Program Cancellation & The Church Committee
The Watergate scandal in 1972 would start to bring major government impropriety to the public’s attention. Sensing the growing heat, CIA director Richard Helms ordered the cancellation of Project MKUltra and the immediate destruction of all associated documents and files.
Helms was on the money; a New York Times article in December of 1974 would allege the CIA had conducted illegal domestic activities on unsuspecting American citizens.
This article prompted an investigation by Congress into the allegations, and a committee was appointed to head the investigation. Senator Frank Church (left) was appointed the chair of the committee named for him.
Despite Helms’ destruction order, some 20,000 documents relating to Project MKUltra survived the CIA’s purge. The documents escaped because they were financial and stored elsewhere (and were subsequently overlooked after the purge order).
Being financial in nature, the documents would reveal little other than the players involved and how much was spent. The real discoveries during the investigation would come from interviews conducted by the Church Committee on those involved with Project MKUltra.

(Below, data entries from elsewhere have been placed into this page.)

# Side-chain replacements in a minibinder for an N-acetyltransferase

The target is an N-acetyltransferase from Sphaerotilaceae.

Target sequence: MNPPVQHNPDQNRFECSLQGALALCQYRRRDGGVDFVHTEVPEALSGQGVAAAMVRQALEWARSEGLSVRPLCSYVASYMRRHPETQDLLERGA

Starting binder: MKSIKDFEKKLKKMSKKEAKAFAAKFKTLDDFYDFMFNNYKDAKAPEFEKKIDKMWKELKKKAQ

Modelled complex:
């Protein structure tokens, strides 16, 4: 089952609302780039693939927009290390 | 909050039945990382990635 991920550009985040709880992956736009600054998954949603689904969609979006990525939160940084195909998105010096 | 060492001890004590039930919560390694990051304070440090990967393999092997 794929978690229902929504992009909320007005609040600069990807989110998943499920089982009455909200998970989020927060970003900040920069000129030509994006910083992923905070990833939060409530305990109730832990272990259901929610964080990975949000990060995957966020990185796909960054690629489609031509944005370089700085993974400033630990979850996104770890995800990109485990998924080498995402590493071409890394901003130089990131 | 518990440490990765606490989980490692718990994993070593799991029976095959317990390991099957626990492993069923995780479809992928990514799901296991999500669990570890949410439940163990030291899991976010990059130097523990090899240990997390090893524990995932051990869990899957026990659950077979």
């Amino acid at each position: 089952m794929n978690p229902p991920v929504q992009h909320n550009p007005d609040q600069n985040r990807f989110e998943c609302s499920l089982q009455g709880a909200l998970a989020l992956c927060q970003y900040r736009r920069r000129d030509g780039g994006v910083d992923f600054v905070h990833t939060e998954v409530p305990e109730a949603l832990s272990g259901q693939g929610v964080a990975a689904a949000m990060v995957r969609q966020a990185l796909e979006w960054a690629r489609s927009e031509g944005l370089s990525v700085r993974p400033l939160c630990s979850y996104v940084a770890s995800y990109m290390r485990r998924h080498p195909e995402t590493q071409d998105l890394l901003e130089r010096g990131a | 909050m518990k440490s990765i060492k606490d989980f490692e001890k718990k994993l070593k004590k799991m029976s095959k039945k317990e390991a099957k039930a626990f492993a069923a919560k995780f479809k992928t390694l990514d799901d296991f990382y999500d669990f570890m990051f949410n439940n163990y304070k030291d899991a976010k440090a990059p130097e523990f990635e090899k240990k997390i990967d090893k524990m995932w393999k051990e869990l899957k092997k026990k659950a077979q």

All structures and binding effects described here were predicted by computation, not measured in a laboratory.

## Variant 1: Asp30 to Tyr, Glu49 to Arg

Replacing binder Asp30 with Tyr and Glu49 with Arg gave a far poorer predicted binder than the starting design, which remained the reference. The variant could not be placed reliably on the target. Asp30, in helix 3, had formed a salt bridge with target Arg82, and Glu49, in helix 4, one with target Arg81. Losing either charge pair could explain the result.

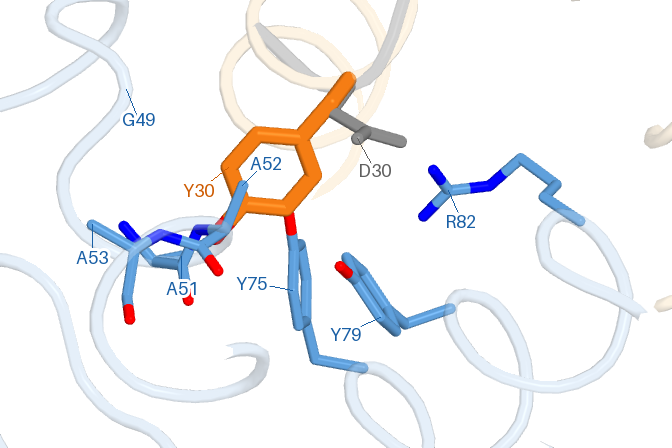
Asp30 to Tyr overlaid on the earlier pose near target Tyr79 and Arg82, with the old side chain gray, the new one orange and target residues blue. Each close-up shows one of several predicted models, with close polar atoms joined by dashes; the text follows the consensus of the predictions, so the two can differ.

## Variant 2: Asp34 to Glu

Those who were still alive and willing to talk, that is.
Findings & Results
In 1977 the U.S. Senate released a report on the findings of Project MKUltra. Senator Ted Kennedy revealed to the U.S. the CIA had indeed been testing on unwitting citizens, that the tests involved LSD, and there have been known deaths from the activities. The CIA would later admit the tests made little scientific sense since, among other reasons, the agents doing the monitoring of MKUltra were not qualified scientific observers. Dr. Sidney Gottlieb, the person responsible for MKUltra, has said little on the record about the program other than admitting at his retirement in 1972 the results were “useless.”
A follow-up report from the U.S. General Accounting Office in 1984 would reveal that between 1940 and 1974, the CIA exposed thousands of human test subjects to hazardous substances. Of course, with no remaining program documents and few witnesses willing to talk, most expect the true numbers to be higher.
Notable Subjects & Related Theories
Several notable people were unknowingly involved with Project MKUltra. Theodore Kaczynski (right) was a researcher for Harvard University between 1959 and 1962 when the school was carrying out experiments for MKUltra. He would later of course go on to become more well-known as the Unabomber.
Author Ken Kesey (One Flew Over the Cuckoo’s Nest) was one of the volunteers for the LSD-testing program of MKUltra, although at the time he thought it was just a research study conducted by his local VA hospital.
Grateful Dead member Robert Hunter was another volunteer for the program, but years later admitted he thought it was harmless research for an innocuous study at Stanford.
The attorney for assassin Sirhan Sirhan asserts the convicted killer was under the influence of hypnosis from the MKUltra program when he shot Robert Kennedy in 1968.
Even more fringe theories exist. Some have proposed Jonestown in Guyana was actually one of the test sites for MKUltra, and that it was no coincidence outspoken CIA-critic Congressman Leo Ryan was assassinated on his visit.
Today
It’s unlikely the CIA has terminated all experimental psychotherapy and drug-testing programs. The ever-changing climate of war suggests this type of experimentation isn’t going away anytime soon, either.
Official documents state Project MKUltra was terminated in 1973, although later evidence suggested the program merely continued on under a different name.
Some remaining MKUltra documents
In a 1977 interview, 14-year CIA veteran Victor Marchetti said the CIA’s claim Project MKUltra had been abandoned was a “cover story” and that experiments likely continue. He indicated a re-allocation of the budget and a new acronym could likely extend the program’s life into the future indefinitely.